When you have business logic, or an algorithm, you shoudl encapsulate it in a 'Context'. A context can be thought of much like a movie script. A context has many roles that need to be played. A single object may play any number of roles, however a role can never be played by more than one object. The context is responsible for assigning (or casting) the 'dumb' data objects, aka actors to the specified roles.

Within a context the idea of a role represents a set of methods an actor must provide. These methods only make sense within the greator context/encapsulation of the business logic or algorithm. You do not want these methods avalable to clutter or confuse the 'dumb' data object outside of the context.


The DCI::Context package provides sugar that makes defining a context very easy. You tell your context what roles need to be filled, and what Cast package should be used for that role.
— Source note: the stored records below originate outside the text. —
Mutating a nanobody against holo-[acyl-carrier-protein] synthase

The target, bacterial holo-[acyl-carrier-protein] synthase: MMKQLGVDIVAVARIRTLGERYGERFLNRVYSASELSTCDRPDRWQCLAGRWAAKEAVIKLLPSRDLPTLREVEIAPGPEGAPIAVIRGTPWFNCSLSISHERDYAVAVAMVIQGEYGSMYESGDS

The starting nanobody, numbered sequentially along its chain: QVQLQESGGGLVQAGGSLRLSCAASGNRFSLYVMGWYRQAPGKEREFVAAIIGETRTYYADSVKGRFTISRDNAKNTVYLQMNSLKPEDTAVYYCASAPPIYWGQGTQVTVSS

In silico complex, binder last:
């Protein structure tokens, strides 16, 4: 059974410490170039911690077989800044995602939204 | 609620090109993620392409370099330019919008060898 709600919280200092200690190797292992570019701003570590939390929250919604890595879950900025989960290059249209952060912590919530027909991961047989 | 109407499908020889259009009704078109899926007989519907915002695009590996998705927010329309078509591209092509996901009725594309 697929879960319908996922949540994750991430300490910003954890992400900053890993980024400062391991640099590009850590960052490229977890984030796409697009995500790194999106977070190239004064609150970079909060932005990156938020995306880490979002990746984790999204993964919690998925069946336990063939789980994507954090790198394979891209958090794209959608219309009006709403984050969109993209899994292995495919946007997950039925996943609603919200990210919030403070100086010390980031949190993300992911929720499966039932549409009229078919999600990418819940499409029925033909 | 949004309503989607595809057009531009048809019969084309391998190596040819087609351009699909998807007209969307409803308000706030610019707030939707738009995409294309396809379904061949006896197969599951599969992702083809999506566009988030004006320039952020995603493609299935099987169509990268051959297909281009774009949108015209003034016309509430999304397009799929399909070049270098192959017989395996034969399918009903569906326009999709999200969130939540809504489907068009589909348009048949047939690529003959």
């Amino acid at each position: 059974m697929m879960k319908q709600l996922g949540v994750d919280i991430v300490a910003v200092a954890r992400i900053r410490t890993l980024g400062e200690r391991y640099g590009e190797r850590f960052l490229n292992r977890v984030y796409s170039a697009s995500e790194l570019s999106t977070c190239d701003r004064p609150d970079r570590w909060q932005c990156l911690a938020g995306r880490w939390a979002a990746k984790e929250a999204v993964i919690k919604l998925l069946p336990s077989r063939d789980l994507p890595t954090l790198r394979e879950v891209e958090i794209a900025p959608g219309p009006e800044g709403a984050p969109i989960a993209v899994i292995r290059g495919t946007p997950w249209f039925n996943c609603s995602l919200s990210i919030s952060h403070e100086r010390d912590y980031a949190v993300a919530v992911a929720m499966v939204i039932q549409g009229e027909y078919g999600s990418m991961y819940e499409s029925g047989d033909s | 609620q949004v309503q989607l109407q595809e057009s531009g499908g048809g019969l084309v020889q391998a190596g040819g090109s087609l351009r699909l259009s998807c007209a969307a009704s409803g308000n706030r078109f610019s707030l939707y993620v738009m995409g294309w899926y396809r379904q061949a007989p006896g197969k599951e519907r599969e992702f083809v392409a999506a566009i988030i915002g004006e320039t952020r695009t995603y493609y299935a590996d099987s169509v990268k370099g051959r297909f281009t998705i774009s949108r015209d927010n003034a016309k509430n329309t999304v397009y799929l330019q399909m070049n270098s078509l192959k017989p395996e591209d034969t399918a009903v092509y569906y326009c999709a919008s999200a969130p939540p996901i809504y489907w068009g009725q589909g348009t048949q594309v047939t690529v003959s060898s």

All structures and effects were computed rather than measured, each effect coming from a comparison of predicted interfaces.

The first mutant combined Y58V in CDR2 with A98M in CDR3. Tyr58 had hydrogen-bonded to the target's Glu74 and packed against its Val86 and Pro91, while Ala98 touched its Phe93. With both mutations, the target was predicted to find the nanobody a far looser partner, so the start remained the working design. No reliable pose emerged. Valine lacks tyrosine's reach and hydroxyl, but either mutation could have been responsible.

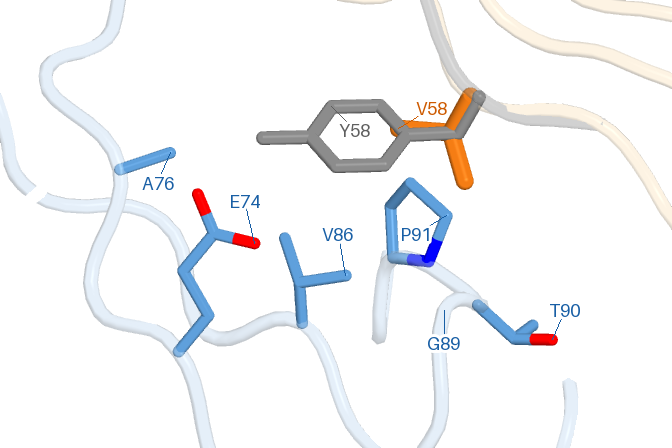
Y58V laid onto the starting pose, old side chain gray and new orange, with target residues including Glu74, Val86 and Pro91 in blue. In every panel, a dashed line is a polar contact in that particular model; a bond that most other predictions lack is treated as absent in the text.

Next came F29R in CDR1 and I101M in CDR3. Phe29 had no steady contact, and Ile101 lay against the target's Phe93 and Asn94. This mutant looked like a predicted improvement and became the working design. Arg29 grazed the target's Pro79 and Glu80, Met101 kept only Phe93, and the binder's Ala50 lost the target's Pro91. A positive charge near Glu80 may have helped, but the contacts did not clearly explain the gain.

During construction you provide (role => dumb_object) for each role, the casts happen automatically. Once the roles are defined all you need is a method that kicks off the interactions for the algorithm/business logic.

The DCI::Cast concept of roles (or casts as my DCI package calls them) differ from the Moose concept or roles in one critical way. While both define methods that get injected into a root class, DCI's Cast methods are only present within the proper context; Outside of the context the DCI cast's methods are unavailable. Further this means that you do not need to import the cast/role when defining the class (wheras in Moose you must use the role in the package.)

This difference is particularily useful when you need to implement an algorithm that uses objects who's code is not under your control. With Traditional OOP you would subclass the objects you do not control, which can lead to messy hierarchies. In addition you may not control the code that produces the object instances in which case patching, or even worse moneky patching may be the only way to inject your methods.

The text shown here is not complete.